By: Keelin Ferris
The $1.2 trillion infrastructure bill awaiting a presidential signature is primed to land a serious blow to the crypto industry. Stricter oversight on digital asset trading has been a goal for the Biden administration and Republican leaders in Congress for some time, and thanks to a controversial cryptocurrency tax rule buried in the bill, they’re going to get it. Crypto advocates are planning to do everything they can before it takes effect in 2024 – and it may just be the Fourth Amendment that saves the day.
Sticky Language
The bill will require “cryptocurrency brokers” who regularly provide a service that conducts transfers of digital assets, such as bitcoin or ether, to report all transactions to the International Revenue Service. Such tax provisions will raise $28 billion over ten years to fund the infrastructure deal, according to the joint committee on taxation.
Who or what exactly is considered a “broker” is what the IRS will have to answer – and that’s what has digital currency advocates up in arms. The extremely broad category could include crypto miners, hardware manufacturers, software developers, and other parties who do not actually facilitate transactions directly.
Two attempts to adjust the language died in the Senate and were ignored by lawmakers in August. Amendments would have included removing miners and digital wallet developers from the reporting requirements, but the crypto lobbyists failed to secure unanimous approval.
Jail Time!
The tax code passed in 1984, which cracked down on money laundering, will be amended following the president’s signature to include digital asset transactions. The law states that any person engaged in a “trade or business transaction” who received more than $10,000 in cash must report details about the sender to the IRS. That law will now include not just cash transactions, but crypto exchanges as well. All violations will result in mandatory fines and may bring up to five years in prison.
Fighting Back
A lobbying group, Proof of Stake Alliance, which supports decentralized technology, has taken major issue with the application of the 1984 tax code to cryptocurrency transactions. In a report released in September, the organization argued that in most cases the person receiving a digital asset is not in a position to report personal information of the sender, such as a name and address. A major component of the digital currency world is anonymity, and this legislation erodes that treasure of the crypto industry.
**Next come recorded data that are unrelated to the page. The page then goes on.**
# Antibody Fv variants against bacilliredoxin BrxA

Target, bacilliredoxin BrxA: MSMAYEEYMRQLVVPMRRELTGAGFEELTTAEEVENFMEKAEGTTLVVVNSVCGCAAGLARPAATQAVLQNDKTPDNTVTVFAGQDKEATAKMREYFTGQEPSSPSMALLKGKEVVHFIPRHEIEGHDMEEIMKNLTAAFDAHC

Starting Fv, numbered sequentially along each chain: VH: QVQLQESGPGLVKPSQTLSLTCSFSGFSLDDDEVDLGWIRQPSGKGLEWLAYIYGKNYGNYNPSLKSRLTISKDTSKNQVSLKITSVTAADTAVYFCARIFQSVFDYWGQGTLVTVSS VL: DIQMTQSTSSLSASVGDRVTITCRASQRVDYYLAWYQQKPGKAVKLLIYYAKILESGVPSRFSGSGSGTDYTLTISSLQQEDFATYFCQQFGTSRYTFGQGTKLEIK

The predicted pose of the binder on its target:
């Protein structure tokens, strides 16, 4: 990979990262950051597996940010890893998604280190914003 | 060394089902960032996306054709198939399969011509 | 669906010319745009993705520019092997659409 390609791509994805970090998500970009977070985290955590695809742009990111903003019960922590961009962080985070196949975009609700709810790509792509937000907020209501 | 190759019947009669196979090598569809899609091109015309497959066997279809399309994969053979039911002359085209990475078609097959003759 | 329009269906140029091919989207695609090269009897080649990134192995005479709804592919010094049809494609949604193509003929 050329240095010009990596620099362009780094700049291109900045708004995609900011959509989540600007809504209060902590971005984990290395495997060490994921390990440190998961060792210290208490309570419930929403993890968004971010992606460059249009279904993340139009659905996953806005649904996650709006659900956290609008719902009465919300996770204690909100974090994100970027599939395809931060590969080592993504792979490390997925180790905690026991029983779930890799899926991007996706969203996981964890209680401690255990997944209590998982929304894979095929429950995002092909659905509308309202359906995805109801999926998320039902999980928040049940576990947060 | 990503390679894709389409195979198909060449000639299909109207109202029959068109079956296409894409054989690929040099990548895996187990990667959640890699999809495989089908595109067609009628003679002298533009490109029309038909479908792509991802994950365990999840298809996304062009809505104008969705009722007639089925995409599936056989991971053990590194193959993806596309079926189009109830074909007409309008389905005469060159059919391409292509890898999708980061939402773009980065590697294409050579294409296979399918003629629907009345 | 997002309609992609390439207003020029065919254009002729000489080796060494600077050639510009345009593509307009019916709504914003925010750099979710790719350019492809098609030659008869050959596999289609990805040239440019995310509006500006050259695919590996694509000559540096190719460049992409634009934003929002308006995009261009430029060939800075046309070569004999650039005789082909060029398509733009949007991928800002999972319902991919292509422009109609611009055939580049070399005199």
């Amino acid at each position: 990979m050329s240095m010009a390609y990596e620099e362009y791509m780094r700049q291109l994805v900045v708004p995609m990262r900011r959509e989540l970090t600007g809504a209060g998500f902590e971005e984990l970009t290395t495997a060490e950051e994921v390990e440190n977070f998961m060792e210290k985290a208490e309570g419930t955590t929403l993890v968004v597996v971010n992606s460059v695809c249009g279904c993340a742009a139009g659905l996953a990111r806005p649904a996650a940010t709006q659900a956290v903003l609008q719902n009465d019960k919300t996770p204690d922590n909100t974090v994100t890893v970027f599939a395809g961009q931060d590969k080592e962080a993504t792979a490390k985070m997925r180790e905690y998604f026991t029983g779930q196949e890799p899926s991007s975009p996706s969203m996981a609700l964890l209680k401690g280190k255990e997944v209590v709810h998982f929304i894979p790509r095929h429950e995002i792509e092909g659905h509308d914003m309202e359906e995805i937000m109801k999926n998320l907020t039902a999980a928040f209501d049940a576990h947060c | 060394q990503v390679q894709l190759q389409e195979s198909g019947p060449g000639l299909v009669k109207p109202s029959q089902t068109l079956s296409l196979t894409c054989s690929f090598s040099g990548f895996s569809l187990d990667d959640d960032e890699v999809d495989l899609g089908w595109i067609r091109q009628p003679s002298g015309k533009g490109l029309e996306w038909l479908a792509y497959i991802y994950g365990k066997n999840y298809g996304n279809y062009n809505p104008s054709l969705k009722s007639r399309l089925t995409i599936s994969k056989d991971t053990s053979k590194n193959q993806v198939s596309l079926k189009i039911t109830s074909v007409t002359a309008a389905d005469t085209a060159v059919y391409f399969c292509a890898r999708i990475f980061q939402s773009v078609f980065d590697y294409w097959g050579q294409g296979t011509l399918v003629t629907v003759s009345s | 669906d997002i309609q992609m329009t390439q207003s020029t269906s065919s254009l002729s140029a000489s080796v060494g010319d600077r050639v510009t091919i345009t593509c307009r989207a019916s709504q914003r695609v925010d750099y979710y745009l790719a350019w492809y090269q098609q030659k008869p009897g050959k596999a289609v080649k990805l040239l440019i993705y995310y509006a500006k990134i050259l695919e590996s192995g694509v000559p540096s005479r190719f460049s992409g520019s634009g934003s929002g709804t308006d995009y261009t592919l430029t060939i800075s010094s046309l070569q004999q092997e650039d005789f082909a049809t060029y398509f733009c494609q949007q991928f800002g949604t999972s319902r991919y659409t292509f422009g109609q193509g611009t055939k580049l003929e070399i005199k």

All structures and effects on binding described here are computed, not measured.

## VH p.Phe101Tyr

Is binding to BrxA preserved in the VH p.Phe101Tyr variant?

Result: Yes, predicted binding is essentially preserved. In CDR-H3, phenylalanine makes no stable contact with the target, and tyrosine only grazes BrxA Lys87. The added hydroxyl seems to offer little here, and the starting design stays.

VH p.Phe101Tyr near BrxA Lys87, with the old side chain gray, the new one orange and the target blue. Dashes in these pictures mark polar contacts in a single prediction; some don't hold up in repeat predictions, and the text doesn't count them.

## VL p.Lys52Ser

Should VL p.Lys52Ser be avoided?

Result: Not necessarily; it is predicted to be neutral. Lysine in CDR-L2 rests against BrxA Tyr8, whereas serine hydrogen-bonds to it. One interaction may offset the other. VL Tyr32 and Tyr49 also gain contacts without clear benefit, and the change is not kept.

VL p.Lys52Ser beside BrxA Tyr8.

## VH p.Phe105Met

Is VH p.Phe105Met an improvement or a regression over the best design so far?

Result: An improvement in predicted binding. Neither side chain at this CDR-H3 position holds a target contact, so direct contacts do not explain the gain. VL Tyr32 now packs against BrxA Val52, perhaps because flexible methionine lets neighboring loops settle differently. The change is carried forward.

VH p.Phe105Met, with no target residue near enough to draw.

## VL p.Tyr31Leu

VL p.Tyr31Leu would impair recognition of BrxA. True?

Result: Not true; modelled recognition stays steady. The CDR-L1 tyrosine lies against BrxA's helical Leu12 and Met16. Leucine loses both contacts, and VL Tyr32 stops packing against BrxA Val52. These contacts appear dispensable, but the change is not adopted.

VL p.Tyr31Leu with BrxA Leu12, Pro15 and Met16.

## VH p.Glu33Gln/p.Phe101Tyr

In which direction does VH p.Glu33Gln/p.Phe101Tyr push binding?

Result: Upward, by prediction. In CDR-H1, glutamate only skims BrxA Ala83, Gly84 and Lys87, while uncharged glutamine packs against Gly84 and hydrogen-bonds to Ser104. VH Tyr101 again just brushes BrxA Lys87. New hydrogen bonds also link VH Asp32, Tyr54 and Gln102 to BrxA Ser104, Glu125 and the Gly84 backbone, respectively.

Abraham Sutherland, a former White House and State Department lawyer and current advisor to Proof of Stake Alliance, included in the report that “This law will kill the technology.” Facing a potential felony and jail time will encourage people to drop their digital assets and “go back to using banks that will report your financial dealings to the government for you.”
Advocates hope independent legislation can be drafted and passed before the new reporting requirements take effect in 2024, and lobbyists have already secured bipartisan support for doing so. Democrats Kyrsten Sinema of Arizona and Mark Warner of Virginia teamed up with Republicans Pat Toomey of Pennsylvania and Rob Portman of Ohio to voice their concerns over this legislation and to support amending the language.
Following the passage of the infrastructure bill last Friday, Kristin Smith, an executive director at the Blockchain Association, warned that the “sleeping crypto giant” is ready to defend itself against the IRS. The Treasury Department has attempted to reassure industry representatives that once the bill is signed into law, they will form rules that exempt miners and other parties such as makers of digital wallets.
Constitutional Violation?
Coin Center announced it will most likely sue the federal government as soon as the law goes into place in 2024. One legal theory, argued by Coin Center Research Director Peter Van Valkenburgh, is that the law violates Americans’ Fourth Amendment right against unreasonable search and seizure by the government.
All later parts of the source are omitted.